New Developments Abroad: Nikkei Rallies
July 22, 2008
The Nikkei climbed 381 points or 3.0%. Other Asian stocks were fairly flat. In Europe, the Dax and Cac40 are 0.7% lower. Ftse is off 1.4%.
Scantl movement in the dollar: flat against the yen, euro and sterling, up 0.3% against the C-dollar, and off 0.1% versus Swissy, kiwi and A-dollar.
The 10-year JGB yield rose 4.5 basis points as Japan reopened to 1.61%. Sovereign bond yields mostly lower in Europe and North America.
Oil is flat at $131.00 per barrel. Gold is 1.0% higher at $973.90/ounce.
Japan’s all-industry index firmed 0.4% in May, as a 2.6% jump in industrial production outweighed a 1.7% drop in construction and small declines in services and public administration. The all-industry index, a rough supply-side proxy for GDP, fell 0.5% in the year to May. Japan’s ruling cabinet trimmed projected GDP growth in fiscal 2008/9 to 1.3% from 2.0%.
The Asian Development Bank cut its 2008 forecast for East Asian emerging market growth to 7.6%, a 5-year low. South Korea’s finance minister said present economic troubles are as serious as the Asian financial crisis of ten years ago. A central banker from the Philippines hinted at more interest rate tightening.
Japanese supermarket sales dropped 0.9% y/y in June. Department store sales also fell, depressed by a big drop in clothing demand.
Two ECB Governing Council members, Liebscher and Smaghi, made hawkish remarks defending the July rate increase.

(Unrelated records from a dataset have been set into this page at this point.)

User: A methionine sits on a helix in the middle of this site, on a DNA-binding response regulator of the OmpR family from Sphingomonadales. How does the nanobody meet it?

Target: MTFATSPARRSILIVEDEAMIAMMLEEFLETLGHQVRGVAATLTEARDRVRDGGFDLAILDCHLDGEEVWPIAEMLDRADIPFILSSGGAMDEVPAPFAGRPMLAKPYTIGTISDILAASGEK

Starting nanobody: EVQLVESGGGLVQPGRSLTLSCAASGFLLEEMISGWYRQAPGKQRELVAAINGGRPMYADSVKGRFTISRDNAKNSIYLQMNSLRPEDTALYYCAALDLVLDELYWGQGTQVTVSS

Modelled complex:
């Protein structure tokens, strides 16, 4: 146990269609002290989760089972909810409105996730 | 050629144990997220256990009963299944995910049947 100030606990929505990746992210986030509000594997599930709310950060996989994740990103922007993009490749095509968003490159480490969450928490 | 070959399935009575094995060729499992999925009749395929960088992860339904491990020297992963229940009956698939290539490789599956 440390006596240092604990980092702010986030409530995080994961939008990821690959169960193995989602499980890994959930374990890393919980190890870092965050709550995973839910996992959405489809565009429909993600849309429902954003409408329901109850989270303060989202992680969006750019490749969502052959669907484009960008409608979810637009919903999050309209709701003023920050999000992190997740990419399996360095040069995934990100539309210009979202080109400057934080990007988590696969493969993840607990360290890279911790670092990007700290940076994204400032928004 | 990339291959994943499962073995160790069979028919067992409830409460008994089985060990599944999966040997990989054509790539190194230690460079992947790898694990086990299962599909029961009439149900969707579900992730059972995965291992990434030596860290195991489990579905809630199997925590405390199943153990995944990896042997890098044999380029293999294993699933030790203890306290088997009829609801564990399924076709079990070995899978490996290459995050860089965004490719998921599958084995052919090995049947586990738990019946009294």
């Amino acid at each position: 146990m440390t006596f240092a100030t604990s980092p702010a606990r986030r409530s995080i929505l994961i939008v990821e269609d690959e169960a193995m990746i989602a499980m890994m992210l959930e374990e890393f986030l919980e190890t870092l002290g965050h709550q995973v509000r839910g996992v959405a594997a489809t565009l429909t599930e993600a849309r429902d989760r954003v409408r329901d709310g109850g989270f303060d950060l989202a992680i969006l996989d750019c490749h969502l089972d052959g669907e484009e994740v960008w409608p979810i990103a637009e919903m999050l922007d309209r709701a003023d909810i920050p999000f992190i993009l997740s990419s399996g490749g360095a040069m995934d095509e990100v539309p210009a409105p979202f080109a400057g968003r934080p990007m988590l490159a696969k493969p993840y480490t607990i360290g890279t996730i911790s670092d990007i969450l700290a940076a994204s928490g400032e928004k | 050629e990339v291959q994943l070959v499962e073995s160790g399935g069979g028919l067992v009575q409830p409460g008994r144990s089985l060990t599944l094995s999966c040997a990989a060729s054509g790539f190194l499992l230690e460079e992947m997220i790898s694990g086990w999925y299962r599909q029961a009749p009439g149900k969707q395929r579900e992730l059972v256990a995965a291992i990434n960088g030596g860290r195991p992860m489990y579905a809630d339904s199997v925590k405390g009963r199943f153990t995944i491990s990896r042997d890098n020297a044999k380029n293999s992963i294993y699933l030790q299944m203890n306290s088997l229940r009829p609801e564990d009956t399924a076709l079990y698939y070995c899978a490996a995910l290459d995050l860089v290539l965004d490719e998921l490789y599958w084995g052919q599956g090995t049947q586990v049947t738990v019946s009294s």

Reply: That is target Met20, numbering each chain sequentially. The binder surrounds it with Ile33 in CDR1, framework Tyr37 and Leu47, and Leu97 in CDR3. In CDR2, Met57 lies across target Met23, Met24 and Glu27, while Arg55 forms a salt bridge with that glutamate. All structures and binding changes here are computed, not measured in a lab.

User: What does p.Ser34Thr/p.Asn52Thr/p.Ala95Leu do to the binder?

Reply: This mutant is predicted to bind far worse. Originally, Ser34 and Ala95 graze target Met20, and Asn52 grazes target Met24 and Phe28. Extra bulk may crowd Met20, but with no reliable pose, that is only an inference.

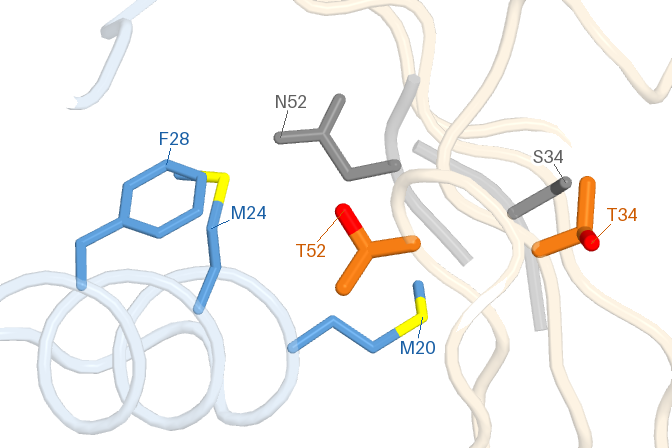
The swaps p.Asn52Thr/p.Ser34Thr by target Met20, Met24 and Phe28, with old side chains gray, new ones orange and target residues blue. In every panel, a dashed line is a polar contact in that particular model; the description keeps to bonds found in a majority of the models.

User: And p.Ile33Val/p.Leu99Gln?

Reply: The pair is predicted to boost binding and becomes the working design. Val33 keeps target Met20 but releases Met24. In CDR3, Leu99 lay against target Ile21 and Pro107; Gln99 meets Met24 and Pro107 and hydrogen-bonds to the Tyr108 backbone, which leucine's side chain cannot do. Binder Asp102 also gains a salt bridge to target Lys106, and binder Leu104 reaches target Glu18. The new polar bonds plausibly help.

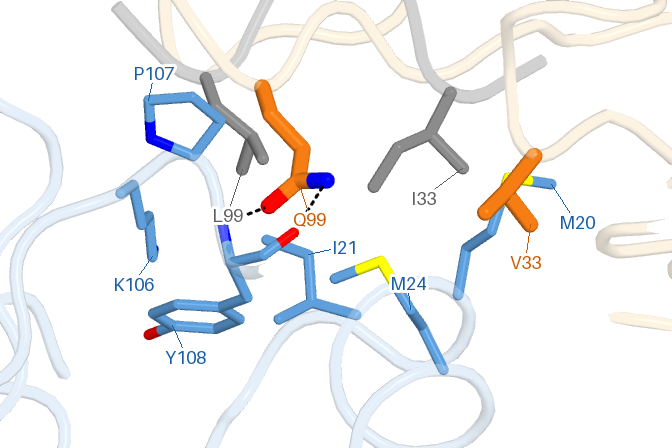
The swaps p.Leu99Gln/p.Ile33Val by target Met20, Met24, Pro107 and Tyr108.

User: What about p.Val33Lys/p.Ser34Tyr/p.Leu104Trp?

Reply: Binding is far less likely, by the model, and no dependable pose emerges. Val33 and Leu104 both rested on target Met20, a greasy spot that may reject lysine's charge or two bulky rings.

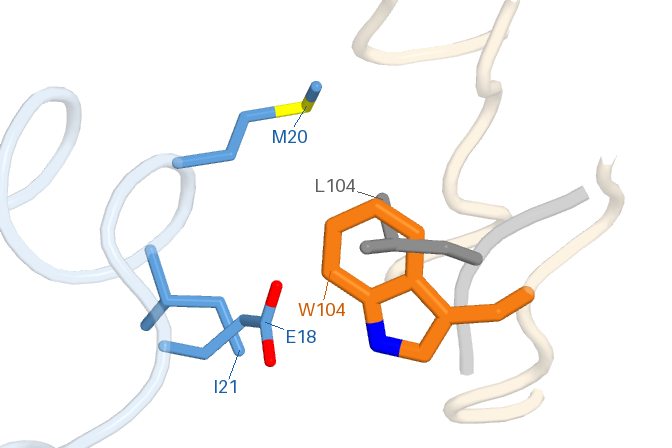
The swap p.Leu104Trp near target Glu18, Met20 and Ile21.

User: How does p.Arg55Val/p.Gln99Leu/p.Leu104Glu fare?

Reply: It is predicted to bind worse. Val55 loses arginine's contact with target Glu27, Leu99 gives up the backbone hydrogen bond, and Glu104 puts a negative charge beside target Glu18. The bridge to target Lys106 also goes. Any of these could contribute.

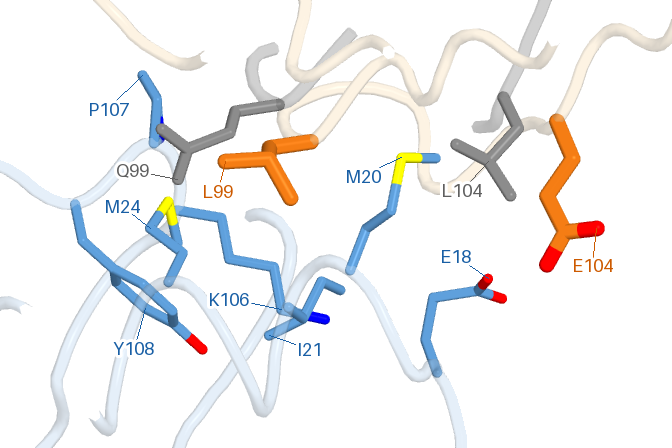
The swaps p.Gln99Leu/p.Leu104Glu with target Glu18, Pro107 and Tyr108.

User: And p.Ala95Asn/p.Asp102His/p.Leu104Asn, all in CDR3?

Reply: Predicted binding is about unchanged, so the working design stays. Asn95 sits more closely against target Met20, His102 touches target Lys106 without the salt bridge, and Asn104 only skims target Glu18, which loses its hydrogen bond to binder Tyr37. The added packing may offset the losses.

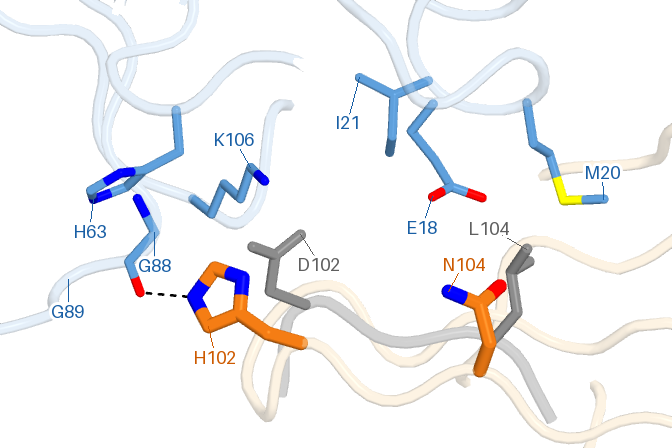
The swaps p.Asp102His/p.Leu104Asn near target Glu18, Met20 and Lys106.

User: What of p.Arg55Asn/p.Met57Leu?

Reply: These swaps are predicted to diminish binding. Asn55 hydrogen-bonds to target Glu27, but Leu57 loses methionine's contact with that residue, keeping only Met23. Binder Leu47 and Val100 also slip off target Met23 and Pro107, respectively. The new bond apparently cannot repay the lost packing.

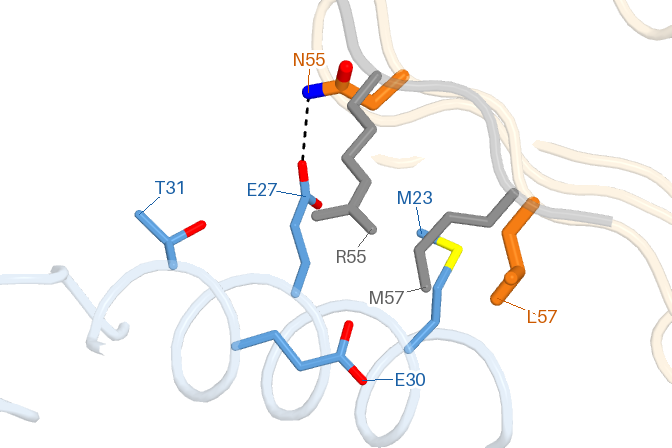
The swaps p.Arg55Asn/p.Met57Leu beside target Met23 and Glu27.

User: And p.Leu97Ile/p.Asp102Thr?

Italian consumer confidence weakened much more than anticipated to a near-15 year low of 95.8 in July from 99.9 in June. The drop was concentrated in forward-looking components of the index. Italy’s non-EU trade gap widened almost 14-fold y/y to EUR 2.328 bln in June and expanded by 34% in 1H08.
Chinese motor vehicle sales rose 18.5% y/y in 1H08. Corporate goods prices rose 9.5% y/y in June, led by a 19.3% rise in oil products.
The June Swiss trade surplus widened 29% from May and 40% from June 2007 despite softer export demand.